Я быстро оделся и выскользнул за дверь. Ванька сладко похрапывал, и я решил пока что его не тормошить. Ещё когда я просыпался, во мне витала какая-то смутная мысль, или, скорей, воспоминание, о том, что среди вчерашней бочки мёда имелась и ложка дёгтя, чуть-чуть отравившая вкус праздника. Услышав голос Фантика, я сразу вспомнил, что это была за ложка дёгтя: размышления перед сном моего брата, решившего заделаться защитником прав пушных животных. Я не знал, насколько это у него серьёзно — может быть, это был просто сонный бред от усталости и перевозбуждения, и, проснувшись, Ванька не припомнит толком, что он нёс — но решил, что чем дольше удастся держать его сегодня подальше от Фантика, тем лучше. Вообще-то, мой братец — парень добрый и покладистый, но заводится с пол-оборота, а завести его может любая фигня. И когда ему, как говорится, вожжа под хвост попадает — тут уж держись! Он становится упрямей ста ослов и бронебойней танковой дивизии. Если он воображает, что его обидели — тогда он тем более становится неуправляем.

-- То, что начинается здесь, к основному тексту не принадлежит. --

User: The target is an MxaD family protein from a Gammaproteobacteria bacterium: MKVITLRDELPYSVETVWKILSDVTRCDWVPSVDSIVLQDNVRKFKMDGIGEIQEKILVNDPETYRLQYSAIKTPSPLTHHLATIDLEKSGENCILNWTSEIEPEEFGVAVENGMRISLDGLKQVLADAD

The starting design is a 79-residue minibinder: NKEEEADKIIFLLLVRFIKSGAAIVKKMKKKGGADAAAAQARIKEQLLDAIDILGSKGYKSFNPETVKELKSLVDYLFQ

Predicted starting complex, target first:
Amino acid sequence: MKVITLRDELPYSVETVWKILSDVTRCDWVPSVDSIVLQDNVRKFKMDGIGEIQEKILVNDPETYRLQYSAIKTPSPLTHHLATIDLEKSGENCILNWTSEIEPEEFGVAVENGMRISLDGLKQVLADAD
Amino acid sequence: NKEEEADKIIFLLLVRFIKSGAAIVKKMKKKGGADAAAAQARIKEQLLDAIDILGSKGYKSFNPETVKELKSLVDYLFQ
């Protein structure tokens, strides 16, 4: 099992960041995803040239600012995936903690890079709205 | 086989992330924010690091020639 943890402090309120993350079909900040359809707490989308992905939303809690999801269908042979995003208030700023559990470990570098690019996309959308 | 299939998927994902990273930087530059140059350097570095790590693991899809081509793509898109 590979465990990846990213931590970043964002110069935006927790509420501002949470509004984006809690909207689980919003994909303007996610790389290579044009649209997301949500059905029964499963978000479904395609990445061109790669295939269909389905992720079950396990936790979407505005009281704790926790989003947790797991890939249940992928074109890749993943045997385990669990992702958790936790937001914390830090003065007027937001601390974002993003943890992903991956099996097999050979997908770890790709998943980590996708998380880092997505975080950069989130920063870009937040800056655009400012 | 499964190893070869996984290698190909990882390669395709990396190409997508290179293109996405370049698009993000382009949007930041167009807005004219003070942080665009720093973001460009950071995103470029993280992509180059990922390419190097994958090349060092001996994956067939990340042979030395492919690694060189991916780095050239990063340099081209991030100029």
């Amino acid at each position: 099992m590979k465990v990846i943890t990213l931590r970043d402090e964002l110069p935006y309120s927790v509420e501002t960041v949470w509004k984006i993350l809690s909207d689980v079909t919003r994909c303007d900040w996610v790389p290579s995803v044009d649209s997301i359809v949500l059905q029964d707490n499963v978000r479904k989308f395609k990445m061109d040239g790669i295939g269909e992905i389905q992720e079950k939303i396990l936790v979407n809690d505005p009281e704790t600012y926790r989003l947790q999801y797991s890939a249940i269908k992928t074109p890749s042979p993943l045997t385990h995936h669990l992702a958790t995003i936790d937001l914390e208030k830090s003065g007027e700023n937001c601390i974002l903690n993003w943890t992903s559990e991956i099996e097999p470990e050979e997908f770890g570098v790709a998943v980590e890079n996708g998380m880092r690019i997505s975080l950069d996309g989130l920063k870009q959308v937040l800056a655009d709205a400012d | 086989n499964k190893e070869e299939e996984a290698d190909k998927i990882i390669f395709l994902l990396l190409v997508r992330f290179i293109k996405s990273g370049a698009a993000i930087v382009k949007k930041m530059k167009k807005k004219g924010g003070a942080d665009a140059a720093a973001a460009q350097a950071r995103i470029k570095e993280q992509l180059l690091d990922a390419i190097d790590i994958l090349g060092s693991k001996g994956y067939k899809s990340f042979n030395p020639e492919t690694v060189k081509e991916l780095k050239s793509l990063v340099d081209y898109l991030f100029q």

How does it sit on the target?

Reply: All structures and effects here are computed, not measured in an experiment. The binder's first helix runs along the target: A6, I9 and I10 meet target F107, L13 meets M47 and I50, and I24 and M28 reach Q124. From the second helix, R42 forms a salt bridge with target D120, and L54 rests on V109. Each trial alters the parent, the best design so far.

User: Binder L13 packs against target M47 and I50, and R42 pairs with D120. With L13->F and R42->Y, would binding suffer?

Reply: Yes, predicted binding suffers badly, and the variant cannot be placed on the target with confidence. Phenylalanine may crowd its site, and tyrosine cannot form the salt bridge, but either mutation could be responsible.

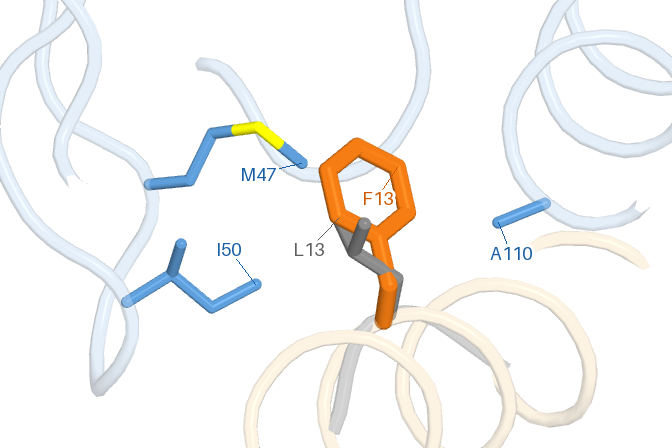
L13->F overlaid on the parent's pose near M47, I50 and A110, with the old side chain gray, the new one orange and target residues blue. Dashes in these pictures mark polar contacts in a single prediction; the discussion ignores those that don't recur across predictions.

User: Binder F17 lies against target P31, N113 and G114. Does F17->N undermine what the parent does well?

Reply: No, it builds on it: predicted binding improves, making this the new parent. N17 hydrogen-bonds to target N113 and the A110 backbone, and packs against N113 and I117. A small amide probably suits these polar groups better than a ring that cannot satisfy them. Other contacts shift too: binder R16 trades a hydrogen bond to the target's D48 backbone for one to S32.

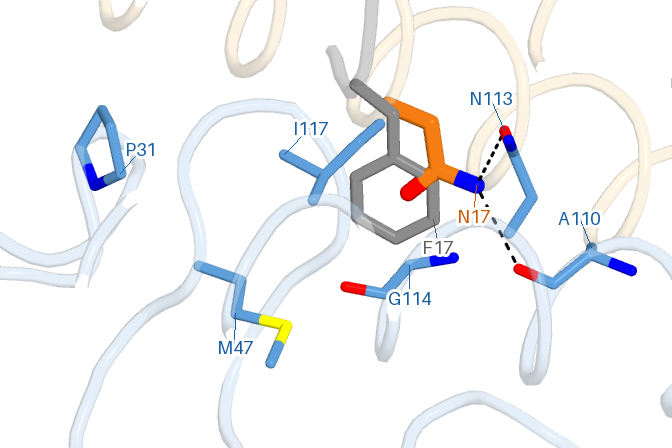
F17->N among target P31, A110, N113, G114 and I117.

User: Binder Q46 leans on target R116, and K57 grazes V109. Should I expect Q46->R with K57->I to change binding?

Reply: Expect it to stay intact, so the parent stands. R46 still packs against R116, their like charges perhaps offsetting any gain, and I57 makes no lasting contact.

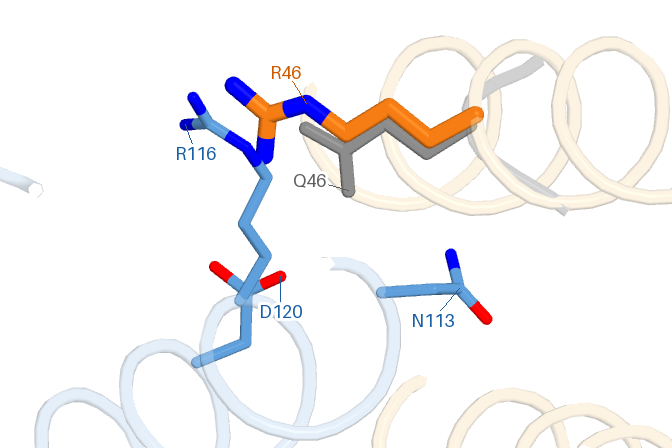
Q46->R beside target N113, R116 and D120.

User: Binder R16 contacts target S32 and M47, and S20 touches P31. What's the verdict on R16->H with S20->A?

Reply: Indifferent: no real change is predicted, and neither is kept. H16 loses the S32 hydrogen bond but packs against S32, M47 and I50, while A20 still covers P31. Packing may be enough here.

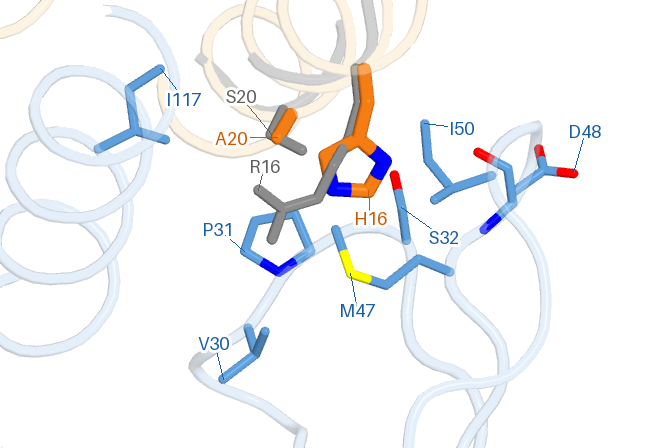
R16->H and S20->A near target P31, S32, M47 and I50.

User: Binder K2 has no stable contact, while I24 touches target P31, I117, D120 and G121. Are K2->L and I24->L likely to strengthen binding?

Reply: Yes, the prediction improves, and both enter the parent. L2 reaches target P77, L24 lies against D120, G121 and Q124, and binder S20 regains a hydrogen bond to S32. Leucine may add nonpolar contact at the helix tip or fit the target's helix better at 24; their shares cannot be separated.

Фантик ждала меня у окна перед лестницей на первый этаж.

— Смотри, — она показала вниз. — Твой папа уже выезжает, и мой вместе с ним.

— Это они едут милицейскую машину из завала вытаскивать, — сказал я, подходя к окну.

Отец вывел из сарая мощный «Буран» и теперь заводил его. Вот он сел, дядя Серёжа пристроился позади, одной рукой держась за снегокат, другой придерживая стальной трос, и они с треском выехали за ворота. Топа залаял и рванул вслед за ними, но отец что-то крикнул ему, и он отстал.